▶ _Exercise objective_: The stretch from the line with "A58T beside target Q31, F32 and H64." through the line with "Client: The target" in the records below: write it out exactly, and nothing else.

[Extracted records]
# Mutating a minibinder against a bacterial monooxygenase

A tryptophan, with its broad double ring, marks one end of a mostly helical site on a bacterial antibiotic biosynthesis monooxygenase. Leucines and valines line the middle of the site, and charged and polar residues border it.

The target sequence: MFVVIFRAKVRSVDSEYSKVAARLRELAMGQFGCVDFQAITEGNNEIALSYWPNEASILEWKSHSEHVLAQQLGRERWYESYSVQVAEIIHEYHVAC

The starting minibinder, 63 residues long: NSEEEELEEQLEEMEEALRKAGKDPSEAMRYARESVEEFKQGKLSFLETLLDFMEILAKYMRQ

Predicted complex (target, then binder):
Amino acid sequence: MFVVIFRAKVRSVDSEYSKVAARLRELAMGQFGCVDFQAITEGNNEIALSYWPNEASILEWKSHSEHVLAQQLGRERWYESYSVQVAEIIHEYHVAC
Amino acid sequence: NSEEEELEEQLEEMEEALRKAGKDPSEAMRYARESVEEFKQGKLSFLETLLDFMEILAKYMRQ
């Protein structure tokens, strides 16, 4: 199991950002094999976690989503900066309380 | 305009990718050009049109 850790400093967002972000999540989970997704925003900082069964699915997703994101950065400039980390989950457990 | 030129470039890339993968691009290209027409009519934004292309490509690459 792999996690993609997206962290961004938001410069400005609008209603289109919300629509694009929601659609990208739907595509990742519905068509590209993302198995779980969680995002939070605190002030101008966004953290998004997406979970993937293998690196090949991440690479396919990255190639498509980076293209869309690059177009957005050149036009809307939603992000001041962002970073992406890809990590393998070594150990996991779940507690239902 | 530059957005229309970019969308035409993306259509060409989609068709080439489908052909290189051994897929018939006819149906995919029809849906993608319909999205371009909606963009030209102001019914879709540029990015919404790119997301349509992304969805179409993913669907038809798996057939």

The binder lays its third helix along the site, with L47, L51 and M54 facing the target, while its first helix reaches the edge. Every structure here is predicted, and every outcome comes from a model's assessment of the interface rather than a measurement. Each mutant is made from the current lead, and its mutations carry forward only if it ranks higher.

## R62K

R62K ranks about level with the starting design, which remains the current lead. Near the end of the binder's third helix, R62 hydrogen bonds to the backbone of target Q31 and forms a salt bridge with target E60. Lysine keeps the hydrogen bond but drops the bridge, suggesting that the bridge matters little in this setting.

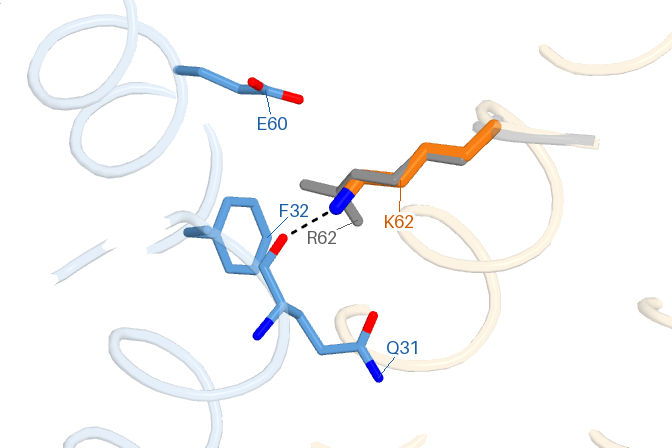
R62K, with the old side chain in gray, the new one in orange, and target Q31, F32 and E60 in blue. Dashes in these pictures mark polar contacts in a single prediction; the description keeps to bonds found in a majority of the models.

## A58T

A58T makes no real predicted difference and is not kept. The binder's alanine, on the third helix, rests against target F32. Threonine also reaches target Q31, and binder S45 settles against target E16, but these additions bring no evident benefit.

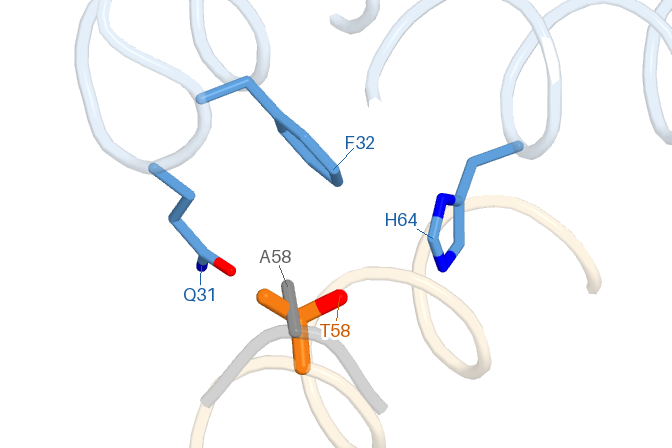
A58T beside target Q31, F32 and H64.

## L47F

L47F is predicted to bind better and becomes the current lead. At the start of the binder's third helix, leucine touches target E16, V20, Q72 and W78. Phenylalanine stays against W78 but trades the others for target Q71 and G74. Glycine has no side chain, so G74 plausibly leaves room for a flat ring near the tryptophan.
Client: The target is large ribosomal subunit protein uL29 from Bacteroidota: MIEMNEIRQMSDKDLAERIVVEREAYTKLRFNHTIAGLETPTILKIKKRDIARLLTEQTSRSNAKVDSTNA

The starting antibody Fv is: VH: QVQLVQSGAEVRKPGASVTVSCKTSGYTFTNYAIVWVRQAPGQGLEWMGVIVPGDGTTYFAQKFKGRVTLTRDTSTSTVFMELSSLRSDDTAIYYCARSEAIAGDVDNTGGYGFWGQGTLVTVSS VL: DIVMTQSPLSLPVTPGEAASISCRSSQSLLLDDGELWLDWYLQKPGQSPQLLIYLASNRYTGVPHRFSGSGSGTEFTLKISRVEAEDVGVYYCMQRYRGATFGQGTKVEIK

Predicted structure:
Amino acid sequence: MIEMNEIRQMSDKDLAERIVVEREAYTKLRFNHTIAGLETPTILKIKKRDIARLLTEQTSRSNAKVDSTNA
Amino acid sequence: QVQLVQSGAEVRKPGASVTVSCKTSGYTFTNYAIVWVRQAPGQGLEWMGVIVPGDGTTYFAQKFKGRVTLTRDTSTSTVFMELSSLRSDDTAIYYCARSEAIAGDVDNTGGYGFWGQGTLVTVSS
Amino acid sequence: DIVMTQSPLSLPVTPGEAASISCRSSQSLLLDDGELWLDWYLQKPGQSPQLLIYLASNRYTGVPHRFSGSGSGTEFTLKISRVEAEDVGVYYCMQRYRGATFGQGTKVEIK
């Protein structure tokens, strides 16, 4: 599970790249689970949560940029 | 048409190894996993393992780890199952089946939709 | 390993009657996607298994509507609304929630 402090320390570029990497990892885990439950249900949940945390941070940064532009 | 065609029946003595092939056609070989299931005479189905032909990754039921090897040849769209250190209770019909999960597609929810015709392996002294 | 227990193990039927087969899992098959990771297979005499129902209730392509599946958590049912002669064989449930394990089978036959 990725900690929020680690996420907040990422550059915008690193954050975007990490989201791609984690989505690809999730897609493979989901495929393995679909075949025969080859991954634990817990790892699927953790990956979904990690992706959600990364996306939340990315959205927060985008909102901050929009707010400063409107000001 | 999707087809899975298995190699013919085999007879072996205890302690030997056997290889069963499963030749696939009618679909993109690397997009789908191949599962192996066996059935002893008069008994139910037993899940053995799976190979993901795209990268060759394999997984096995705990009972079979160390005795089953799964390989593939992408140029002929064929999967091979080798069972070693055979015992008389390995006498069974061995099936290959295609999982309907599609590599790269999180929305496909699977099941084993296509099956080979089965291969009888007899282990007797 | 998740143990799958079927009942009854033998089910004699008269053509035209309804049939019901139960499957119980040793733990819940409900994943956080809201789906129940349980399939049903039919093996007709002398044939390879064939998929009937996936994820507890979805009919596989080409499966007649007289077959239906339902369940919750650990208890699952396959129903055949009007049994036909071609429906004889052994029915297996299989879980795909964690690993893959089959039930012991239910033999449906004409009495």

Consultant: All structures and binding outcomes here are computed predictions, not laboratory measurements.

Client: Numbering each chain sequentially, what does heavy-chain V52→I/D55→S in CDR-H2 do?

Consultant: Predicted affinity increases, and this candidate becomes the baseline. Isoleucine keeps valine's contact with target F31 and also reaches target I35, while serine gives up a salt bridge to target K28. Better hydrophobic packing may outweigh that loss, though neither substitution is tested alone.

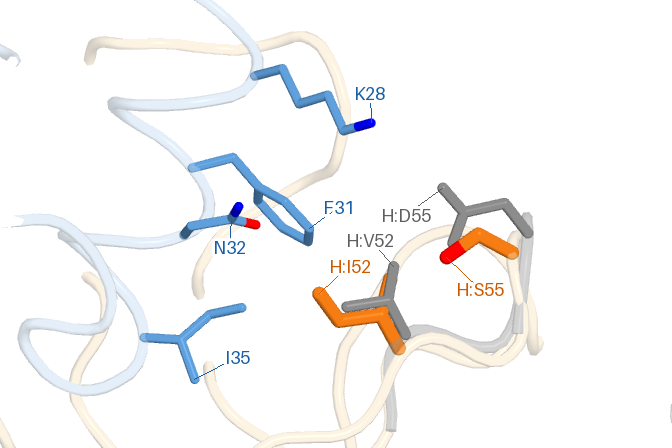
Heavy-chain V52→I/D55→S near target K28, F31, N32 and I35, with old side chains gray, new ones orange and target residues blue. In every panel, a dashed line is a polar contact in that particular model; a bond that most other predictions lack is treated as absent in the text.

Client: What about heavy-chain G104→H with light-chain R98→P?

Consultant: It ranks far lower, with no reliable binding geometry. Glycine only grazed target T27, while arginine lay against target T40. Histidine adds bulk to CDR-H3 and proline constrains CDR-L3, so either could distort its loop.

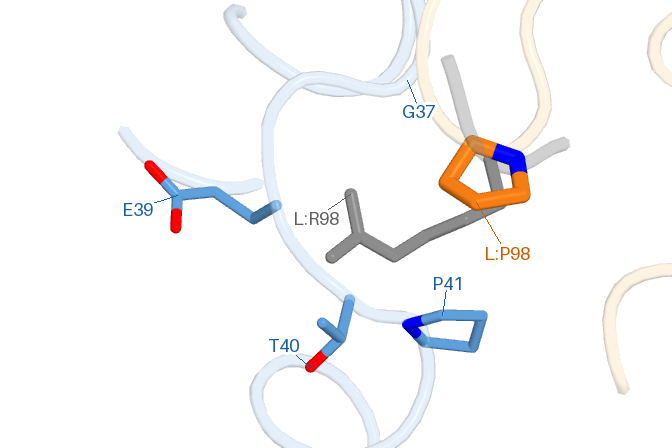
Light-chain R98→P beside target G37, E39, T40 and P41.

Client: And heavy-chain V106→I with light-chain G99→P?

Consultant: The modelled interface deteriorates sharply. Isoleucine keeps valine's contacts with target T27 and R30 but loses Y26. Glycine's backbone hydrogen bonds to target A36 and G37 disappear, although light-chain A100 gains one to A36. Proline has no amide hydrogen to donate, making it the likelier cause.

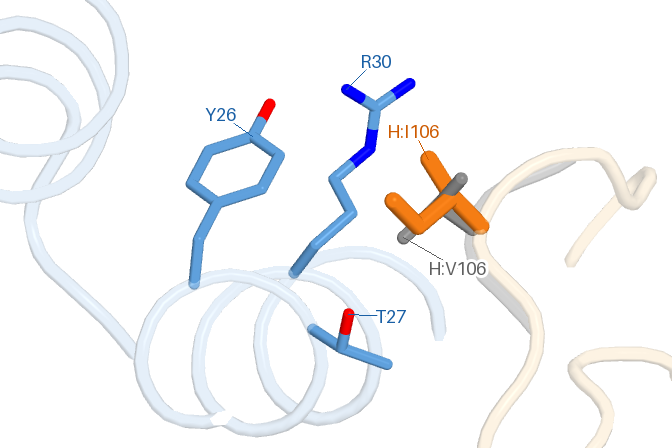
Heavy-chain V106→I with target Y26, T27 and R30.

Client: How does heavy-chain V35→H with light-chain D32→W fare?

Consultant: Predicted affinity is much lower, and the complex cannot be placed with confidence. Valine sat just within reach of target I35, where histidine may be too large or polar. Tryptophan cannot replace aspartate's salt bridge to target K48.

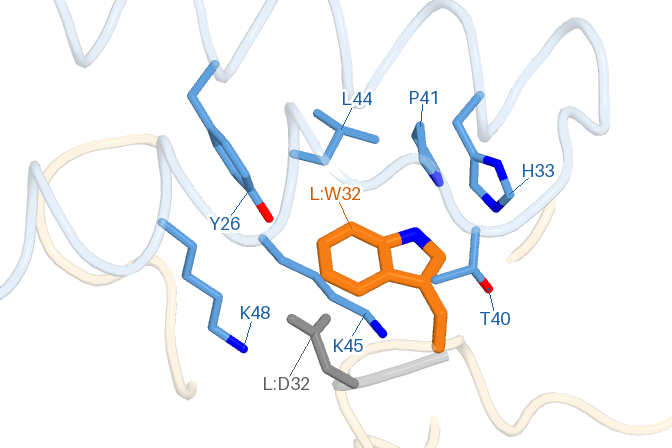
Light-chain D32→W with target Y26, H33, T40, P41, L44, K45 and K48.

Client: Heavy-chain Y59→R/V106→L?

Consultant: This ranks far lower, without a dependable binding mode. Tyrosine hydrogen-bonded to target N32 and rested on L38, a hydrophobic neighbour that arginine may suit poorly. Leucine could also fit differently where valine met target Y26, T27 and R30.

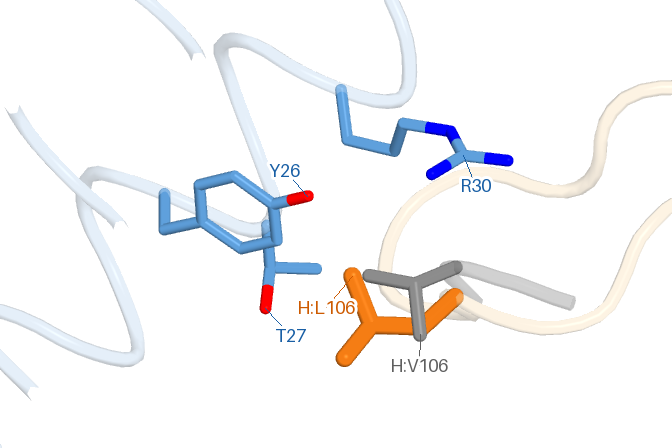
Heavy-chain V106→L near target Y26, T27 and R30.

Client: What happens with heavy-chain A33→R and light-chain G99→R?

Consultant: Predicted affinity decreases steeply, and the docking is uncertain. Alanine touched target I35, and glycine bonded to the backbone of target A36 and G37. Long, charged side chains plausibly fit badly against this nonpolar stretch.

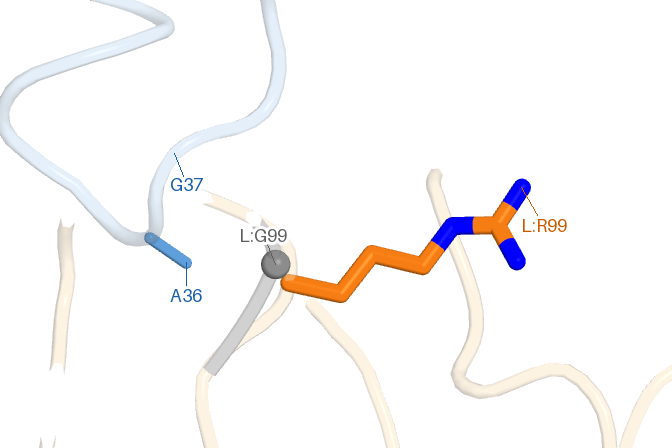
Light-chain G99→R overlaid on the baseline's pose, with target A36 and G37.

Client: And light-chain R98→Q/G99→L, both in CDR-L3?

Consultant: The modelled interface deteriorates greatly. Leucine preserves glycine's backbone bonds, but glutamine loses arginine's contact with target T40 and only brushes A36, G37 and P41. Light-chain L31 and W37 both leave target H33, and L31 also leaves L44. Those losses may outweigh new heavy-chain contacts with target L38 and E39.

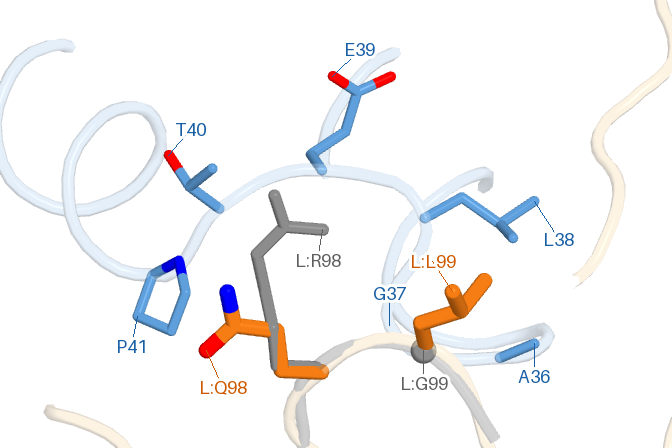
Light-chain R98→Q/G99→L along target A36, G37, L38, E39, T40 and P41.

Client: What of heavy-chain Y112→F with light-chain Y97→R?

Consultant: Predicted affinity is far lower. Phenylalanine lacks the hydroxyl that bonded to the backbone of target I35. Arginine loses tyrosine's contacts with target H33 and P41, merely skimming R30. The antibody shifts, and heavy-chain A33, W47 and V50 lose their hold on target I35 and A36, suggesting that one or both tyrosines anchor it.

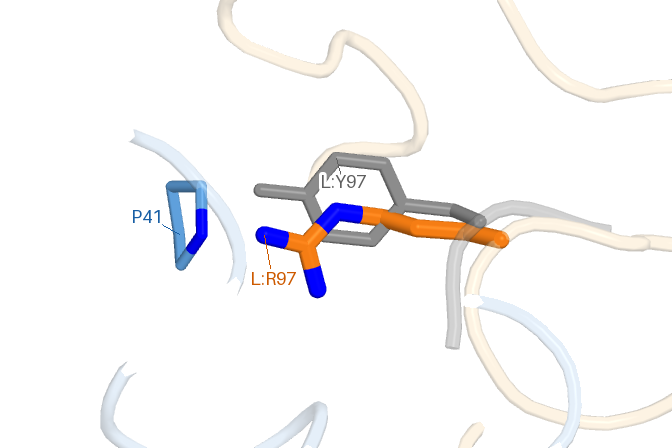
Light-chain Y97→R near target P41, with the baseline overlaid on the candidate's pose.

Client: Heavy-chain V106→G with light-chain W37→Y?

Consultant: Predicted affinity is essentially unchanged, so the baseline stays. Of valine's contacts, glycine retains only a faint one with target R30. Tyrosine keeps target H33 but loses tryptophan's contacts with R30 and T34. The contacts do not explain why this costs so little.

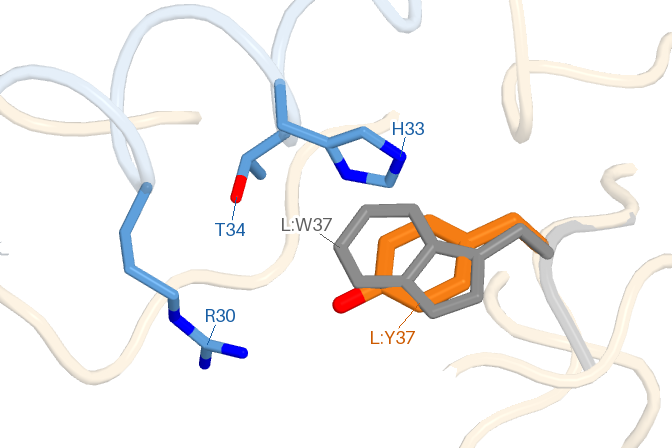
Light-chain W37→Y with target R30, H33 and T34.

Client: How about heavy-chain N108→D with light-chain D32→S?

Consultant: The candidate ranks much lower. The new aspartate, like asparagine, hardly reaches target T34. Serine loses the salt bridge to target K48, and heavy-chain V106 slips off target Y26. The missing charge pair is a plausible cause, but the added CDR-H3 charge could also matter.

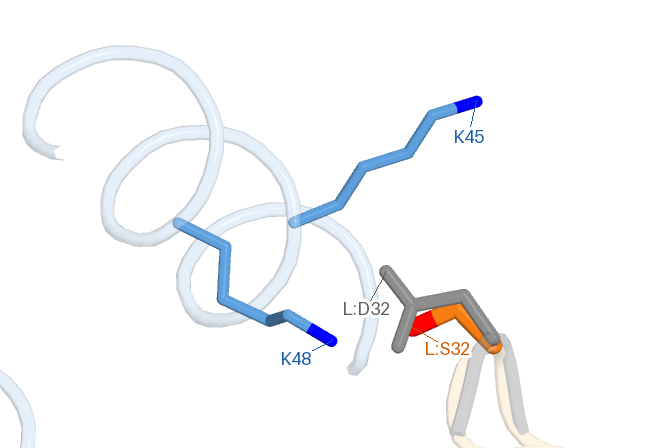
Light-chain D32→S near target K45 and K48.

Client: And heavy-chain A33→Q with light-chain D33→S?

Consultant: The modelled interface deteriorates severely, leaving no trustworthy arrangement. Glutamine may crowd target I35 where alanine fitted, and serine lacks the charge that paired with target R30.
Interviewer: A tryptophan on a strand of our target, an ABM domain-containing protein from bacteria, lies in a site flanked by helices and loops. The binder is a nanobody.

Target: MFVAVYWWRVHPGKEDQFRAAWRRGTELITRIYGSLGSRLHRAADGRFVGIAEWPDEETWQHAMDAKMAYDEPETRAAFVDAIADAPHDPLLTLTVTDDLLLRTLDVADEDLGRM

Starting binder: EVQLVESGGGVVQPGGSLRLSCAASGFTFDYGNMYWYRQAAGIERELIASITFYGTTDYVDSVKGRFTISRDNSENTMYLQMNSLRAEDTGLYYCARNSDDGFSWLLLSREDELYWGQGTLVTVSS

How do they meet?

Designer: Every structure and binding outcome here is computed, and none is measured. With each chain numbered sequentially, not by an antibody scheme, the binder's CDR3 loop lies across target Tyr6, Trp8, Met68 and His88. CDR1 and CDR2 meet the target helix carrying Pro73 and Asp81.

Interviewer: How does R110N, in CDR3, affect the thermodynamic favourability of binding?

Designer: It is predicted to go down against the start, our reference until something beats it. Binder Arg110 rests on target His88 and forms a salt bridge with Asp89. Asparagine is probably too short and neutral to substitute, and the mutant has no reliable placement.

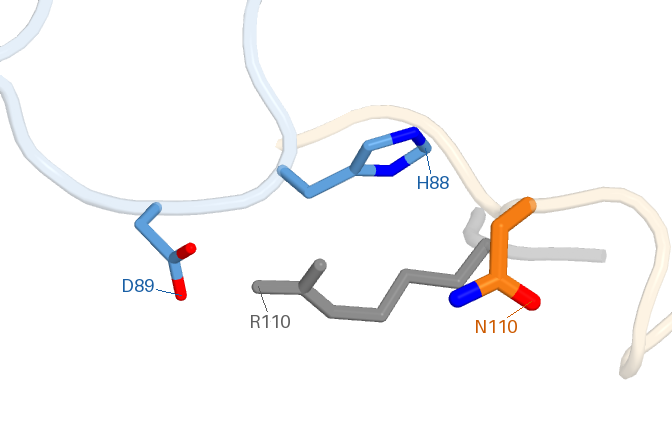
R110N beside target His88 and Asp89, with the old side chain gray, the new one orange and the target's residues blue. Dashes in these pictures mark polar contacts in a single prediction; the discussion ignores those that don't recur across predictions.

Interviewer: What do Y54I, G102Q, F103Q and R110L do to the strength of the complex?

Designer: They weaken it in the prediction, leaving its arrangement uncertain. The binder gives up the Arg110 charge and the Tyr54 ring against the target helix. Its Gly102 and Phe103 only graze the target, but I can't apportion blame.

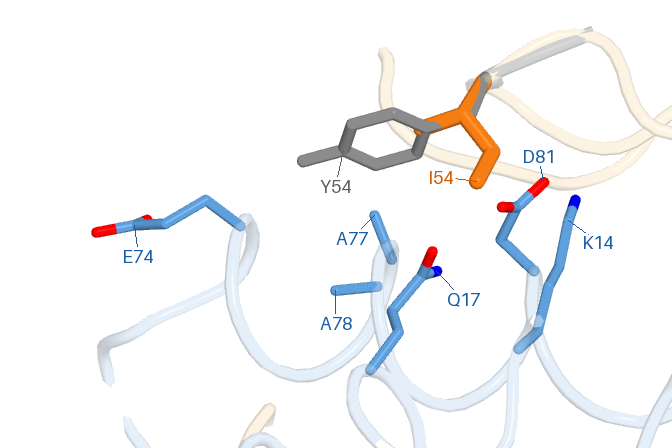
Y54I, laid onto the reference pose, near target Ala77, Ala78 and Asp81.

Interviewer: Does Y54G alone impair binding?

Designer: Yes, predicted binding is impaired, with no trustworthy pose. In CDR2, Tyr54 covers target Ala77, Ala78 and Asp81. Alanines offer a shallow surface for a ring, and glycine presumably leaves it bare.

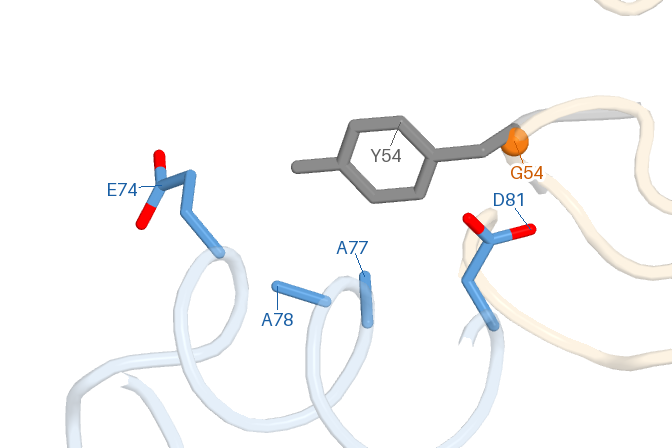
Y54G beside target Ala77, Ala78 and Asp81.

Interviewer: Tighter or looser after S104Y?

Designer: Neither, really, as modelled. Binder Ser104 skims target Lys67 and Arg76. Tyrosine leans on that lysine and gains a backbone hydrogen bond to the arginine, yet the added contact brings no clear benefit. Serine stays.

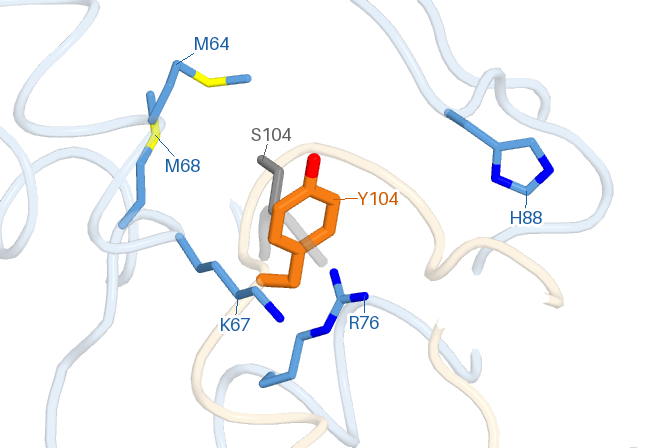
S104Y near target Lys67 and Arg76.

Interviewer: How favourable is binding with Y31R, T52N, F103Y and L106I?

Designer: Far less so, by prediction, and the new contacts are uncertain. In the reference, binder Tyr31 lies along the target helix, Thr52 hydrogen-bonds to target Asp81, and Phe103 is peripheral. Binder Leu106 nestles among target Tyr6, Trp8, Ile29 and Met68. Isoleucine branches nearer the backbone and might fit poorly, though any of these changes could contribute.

▶ _Output_:
A58T beside target Q31, F32 and H64.

## L47F

L47F is predicted to bind better and becomes the current lead. At the start of the binder's third helix, leucine touches target E16, V20, Q72 and W78. Phenylalanine stays against W78 but trades the others for target Q71 and G74. Glycine has no side chain, so G74 plausibly leaves room for a flat ring near the tryptophan.
Client: The target is large ribosomal subunit protein uL29 from Bacteroidota: MIEMNEIRQMSDKDLAERIVVEREAYTKLRFNHTIAGLETPTILKIKKRDIARLLTEQTSRSNAKVDSTNA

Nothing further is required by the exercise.